(Dataset records)

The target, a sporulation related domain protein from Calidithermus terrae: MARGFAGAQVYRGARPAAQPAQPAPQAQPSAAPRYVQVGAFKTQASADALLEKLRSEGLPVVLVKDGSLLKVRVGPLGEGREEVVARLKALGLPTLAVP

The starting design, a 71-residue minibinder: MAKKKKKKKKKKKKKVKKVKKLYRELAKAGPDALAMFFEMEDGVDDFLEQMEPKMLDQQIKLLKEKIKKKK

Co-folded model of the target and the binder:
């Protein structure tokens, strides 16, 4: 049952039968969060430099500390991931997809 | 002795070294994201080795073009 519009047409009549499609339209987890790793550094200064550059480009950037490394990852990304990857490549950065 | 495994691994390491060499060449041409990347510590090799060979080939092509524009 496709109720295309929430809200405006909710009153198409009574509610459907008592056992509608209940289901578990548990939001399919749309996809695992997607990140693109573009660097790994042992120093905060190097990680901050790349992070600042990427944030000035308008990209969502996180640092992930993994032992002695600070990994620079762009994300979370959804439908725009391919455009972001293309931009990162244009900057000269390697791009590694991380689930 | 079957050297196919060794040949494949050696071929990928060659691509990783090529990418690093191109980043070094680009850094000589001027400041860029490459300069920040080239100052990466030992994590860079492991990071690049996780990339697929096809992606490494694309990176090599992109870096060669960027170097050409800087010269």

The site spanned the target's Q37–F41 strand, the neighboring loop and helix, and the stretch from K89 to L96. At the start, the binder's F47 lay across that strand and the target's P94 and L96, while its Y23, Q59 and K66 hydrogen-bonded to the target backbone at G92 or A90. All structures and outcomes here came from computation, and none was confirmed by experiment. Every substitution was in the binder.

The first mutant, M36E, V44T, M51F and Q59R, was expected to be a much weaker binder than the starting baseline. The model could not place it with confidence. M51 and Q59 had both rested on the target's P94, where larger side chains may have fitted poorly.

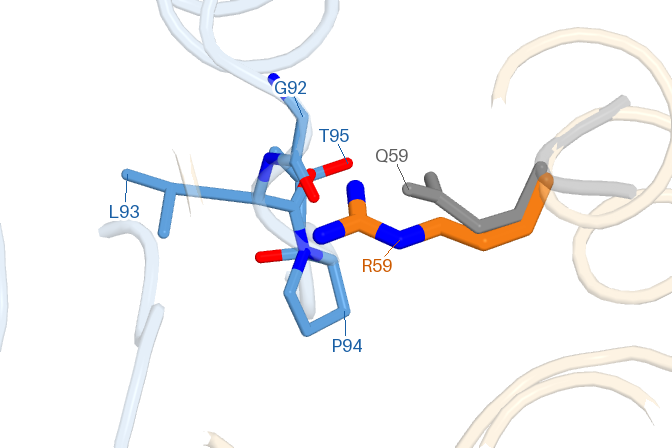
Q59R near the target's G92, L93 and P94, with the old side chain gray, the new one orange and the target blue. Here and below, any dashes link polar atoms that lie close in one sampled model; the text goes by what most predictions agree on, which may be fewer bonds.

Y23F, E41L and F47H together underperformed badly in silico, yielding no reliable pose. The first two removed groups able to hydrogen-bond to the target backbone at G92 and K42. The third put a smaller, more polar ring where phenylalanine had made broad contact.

YOUR INSTRUCTIONS >>
All the lines above need to be repeated exactly, with no pictures carried over.

ANSWER TO THE EXERCISE >>
The target, a sporulation related domain protein from Calidithermus terrae: MARGFAGAQVYRGARPAAQPAQPAPQAQPSAAPRYVQVGAFKTQASADALLEKLRSEGLPVVLVKDGSLLKVRVGPLGEGREEVVARLKALGLPTLAVP

The starting design, a 71-residue minibinder: MAKKKKKKKKKKKKKVKKVKKLYRELAKAGPDALAMFFEMEDGVDDFLEQMEPKMLDQQIKLLKEKIKKKK

Co-folded model of the target and the binder:
């Protein structure tokens, strides 16, 4: 049952039968969060430099500390991931997809 | 002795070294994201080795073009 519009047409009549499609339209987890790793550094200064550059480009950037490394990852990304990857490549950065 | 495994691994390491060499060449041409990347510590090799060979080939092509524009 496709109720295309929430809200405006909710009153198409009574509610459907008592056992509608209940289901578990548990939001399919749309996809695992997607990140693109573009660097790994042992120093905060190097990680901050790349992070600042990427944030000035308008990209969502996180640092992930993994032992002695600070990994620079762009994300979370959804439908725009391919455009972001293309931009990162244009900057000269390697791009590694991380689930 | 079957050297196919060794040949494949050696071929990928060659691509990783090529990418690093191109980043070094680009850094000589001027400041860029490459300069920040080239100052990466030992994590860079492991990071690049996780990339697929096809992606490494694309990176090599992109870096060669960027170097050409800087010269």

The site spanned the target's Q37–F41 strand, the neighboring loop and helix, and the stretch from K89 to L96. At the start, the binder's F47 lay across that strand and the target's P94 and L96, while its Y23, Q59 and K66 hydrogen-bonded to the target backbone at G92 or A90. All structures and outcomes here came from computation, and none was confirmed by experiment. Every substitution was in the binder.

The first mutant, M36E, V44T, M51F and Q59R, was expected to be a much weaker binder than the starting baseline. The model could not place it with confidence. M51 and Q59 had both rested on the target's P94, where larger side chains may have fitted poorly.

Q59R near the target's G92, L93 and P94, with the old side chain gray, the new one orange and the target blue. Here and below, any dashes link polar atoms that lie close in one sampled model; the text goes by what most predictions agree on, which may be fewer bonds.

Y23F, E41L and F47H together underperformed badly in silico, yielding no reliable pose. The first two removed groups able to hydrogen-bond to the target backbone at G92 and K42. The third put a smaller, more polar ring where phenylalanine had made broad contact.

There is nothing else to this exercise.